Following the attack on Pearl Harbor, the government’s attention was focused on the question of whether the Japanese American population was a threat to US defenses. Military authorities in Hawaii and California stated that the threat was minimal. Things were calm on that front until January 1942, when California Gov. Culbert Olsen declared that the people of his state wanted the Japanese moved out because they were so “inscrutable.” California attorney general Earl Warren (later the chief justice of the US Supreme Court) chimed in, claiming the country was sure to get “Fifth Column activities timed just like the invasions of France and Norway.” There was no evidence of any such activity, but that just showed how inscrutable the Japanese were, according to internment advocates. Once the drumbeat for action against the presumed threat began, FDR readily went along, ignoring the reports from his own intelligence people that the Japanese population was overwhelmingly loyal.
FDR’s order was duly carried out. Without due process of law, more than 100,000 Japanese Americans were deprived of liberty and most had to sell their property at very low prices. Beito offers this judgment:
Had Roosevelt deployed his famous charm and eloquence, perhaps citing the four freedoms, he might have prevented much suffering. He did not behave like a president who was trapped by conditions or distracted by other issues … but rather like a man who really did not care.

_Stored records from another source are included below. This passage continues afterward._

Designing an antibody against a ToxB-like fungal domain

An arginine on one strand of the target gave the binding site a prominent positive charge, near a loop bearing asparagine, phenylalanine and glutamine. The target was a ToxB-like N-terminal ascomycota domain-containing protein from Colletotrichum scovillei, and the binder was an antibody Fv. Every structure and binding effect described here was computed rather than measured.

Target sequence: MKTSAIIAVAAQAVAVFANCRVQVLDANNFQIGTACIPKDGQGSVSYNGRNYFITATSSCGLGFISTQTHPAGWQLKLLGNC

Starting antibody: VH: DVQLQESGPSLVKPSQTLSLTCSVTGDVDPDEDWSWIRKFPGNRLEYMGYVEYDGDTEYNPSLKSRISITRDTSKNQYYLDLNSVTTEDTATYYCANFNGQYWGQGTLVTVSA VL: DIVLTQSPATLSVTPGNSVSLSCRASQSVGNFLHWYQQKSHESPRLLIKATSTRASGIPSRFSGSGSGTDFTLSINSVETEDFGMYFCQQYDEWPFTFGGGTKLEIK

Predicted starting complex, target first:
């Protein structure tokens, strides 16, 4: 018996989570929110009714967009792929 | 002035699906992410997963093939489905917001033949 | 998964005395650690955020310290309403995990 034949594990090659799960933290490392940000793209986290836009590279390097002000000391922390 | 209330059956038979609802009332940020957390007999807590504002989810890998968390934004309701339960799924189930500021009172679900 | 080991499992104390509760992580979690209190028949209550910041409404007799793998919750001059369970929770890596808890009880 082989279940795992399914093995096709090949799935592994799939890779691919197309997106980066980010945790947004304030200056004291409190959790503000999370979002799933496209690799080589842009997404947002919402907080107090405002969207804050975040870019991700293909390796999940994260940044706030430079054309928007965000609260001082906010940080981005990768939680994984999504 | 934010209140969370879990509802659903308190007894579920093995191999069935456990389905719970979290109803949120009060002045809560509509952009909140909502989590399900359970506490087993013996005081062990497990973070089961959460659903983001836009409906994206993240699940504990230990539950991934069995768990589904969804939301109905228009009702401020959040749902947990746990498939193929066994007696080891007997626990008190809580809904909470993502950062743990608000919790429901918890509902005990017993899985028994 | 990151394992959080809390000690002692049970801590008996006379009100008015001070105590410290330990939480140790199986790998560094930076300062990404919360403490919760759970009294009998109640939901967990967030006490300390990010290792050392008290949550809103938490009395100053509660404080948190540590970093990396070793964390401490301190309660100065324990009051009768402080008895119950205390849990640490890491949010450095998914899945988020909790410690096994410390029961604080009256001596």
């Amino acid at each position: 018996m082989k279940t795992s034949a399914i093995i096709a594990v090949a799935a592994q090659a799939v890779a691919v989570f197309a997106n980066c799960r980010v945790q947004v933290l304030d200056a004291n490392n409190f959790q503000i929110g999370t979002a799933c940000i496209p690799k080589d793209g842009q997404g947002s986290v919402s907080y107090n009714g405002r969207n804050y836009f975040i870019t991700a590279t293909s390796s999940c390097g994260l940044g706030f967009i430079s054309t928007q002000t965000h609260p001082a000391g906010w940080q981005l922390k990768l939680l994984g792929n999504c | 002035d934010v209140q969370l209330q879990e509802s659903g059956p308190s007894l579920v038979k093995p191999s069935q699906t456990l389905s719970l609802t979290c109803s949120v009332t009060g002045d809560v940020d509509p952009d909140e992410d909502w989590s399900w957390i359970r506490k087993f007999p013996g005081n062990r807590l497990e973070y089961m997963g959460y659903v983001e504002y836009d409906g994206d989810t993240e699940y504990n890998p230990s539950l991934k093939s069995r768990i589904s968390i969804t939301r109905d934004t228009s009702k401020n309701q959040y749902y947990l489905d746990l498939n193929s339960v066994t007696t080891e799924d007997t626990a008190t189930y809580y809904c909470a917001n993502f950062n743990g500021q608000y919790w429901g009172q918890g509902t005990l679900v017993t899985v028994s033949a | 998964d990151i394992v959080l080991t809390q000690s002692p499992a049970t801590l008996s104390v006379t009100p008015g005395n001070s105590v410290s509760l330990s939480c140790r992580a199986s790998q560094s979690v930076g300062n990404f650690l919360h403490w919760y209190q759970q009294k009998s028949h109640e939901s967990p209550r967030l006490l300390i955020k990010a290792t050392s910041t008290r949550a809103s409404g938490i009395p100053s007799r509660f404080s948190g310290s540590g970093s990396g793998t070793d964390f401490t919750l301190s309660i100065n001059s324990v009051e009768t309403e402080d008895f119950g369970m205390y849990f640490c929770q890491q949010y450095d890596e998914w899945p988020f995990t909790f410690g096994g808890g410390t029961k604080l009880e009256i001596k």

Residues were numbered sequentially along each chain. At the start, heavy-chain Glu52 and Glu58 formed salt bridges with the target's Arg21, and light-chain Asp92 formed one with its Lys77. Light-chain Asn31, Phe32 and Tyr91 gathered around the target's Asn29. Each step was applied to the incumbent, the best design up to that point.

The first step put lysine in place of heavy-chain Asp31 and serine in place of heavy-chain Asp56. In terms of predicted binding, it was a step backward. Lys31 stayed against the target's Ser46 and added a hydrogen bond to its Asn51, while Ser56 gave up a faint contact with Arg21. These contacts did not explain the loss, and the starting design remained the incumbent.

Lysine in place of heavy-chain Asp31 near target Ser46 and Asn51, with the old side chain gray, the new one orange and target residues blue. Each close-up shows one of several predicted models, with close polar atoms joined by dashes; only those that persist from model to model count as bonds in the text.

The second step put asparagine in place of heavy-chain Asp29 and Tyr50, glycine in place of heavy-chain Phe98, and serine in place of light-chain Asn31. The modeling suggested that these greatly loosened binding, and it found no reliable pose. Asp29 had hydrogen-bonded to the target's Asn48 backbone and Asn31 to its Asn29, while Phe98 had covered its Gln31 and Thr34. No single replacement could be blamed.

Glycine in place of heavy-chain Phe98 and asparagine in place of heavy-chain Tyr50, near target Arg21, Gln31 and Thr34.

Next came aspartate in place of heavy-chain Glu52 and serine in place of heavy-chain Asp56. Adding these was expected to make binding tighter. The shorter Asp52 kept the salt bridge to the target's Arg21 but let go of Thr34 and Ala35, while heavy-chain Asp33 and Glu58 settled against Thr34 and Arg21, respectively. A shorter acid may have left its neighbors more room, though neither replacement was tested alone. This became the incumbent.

The internment was politically popular, but a few voices were raised against it. Socialist presidential candidate Norman Thomas tried to rally civil libertarians against what he called “totalitarian liberals” but found scant support. Eventually, the American Civil Liberties Union supported two cases that challenged the legality of the internment order.
Those cases posed a problem for the administration because of the possibility that the plaintiffs would present evidence showing that the government had acted contrary to the recommendations of its officials who had declared the Japanese posed little or no threat. That led to a high-level cover-up, complete with document destruction and the preparation of new versions to replace them.
The effort worked. When the Supreme Court heard and decided the cases, it went along with the government’s “military necessity” rationale. In the Korematsu case, even the three justices who dissented declined to blame FDR; as Beito notes, they pinned the blame for the order on his subordinates. He also notes that the internment camps were kept going long after the Japanese forces had been pushed back across the Pacific and couldn’t possibly menace the West Coast. The reason, according to Beito, was that FDR feared releasing the Japanese Americans might hurt Democrats at the polls.
Beito’s book is a needed counterweight to the hagiography usually given FDR by historians. Perhaps even more important, it’s a reminder that far too many politicians will do whatever it takes to get their way.